Data records
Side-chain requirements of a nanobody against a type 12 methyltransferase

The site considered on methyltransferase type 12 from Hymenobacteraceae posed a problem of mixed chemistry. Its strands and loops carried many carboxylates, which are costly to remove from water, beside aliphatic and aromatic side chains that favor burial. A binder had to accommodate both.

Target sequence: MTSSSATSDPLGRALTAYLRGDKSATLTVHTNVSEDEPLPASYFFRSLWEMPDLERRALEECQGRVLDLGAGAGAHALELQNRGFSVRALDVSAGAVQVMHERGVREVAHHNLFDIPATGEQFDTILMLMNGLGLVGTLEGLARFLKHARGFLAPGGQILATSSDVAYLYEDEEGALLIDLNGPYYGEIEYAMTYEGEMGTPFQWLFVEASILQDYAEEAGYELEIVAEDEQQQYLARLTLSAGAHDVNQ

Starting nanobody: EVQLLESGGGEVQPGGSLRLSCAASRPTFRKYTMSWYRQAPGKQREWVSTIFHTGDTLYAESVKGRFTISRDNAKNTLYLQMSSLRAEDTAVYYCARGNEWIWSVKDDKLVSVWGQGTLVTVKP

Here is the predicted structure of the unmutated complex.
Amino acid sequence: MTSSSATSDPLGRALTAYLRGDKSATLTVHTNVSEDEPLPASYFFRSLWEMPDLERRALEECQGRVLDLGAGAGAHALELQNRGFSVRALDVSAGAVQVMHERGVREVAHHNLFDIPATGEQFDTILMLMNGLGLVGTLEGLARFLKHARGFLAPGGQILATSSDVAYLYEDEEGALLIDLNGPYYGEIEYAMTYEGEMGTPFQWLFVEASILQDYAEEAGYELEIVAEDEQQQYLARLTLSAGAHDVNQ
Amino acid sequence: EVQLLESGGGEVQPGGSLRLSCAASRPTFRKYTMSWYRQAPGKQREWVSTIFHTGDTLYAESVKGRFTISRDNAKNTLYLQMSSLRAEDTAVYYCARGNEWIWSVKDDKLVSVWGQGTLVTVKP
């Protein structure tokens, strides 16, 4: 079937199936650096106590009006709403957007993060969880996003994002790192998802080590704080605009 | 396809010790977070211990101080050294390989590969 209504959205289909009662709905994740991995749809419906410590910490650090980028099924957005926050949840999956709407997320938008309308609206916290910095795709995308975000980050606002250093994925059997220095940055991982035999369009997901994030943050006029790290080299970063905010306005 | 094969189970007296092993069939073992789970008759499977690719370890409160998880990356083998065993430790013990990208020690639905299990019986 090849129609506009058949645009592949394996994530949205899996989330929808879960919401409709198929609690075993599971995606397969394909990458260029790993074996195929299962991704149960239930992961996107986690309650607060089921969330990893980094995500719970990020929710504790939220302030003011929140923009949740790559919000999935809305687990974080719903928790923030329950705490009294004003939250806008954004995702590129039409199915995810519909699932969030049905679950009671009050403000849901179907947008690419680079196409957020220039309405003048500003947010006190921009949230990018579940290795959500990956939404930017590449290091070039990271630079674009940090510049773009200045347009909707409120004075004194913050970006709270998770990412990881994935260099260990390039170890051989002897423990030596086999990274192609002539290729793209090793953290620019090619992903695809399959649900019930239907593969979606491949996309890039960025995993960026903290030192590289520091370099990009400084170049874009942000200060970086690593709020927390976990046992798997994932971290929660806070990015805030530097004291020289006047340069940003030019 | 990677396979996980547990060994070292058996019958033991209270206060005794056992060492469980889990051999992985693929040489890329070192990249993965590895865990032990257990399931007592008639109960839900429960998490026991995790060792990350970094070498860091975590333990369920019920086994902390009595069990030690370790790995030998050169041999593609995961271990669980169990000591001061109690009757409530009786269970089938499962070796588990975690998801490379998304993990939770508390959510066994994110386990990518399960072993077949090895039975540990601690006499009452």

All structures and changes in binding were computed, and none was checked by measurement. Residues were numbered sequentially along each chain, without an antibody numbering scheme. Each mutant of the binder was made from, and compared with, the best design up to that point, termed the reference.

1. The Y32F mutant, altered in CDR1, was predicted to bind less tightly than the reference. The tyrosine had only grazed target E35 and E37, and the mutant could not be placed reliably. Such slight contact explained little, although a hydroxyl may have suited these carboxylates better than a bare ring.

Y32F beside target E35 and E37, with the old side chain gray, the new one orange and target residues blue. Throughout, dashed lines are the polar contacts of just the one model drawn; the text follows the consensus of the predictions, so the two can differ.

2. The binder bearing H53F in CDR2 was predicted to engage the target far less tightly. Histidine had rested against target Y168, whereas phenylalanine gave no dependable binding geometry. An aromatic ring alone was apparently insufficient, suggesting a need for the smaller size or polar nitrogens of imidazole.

INSTRUCTIONS TO FOLLOW: Show the lines of the records that contain the word "binder".

ANSWER TO THIS EXERCISE:
The site considered on methyltransferase type 12 from Hymenobacteraceae posed a problem of mixed chemistry. Its strands and loops carried many carboxylates, which are costly to remove from water, beside aliphatic and aromatic side chains that favor burial. A binder had to accommodate both.
All structures and changes in binding were computed, and none was checked by measurement. Residues were numbered sequentially along each chain, without an antibody numbering scheme. Each mutant of the binder was made from, and compared with, the best design up to that point, termed the reference.
2. The binder bearing H53F in CDR2 was predicted to engage the target far less tightly. Histidine had rested against target Y168, whereas phenylalanine gave no dependable binding geometry. An aromatic ring alone was apparently insufficient, suggesting a need for the smaller size or polar nitrogens of imidazole.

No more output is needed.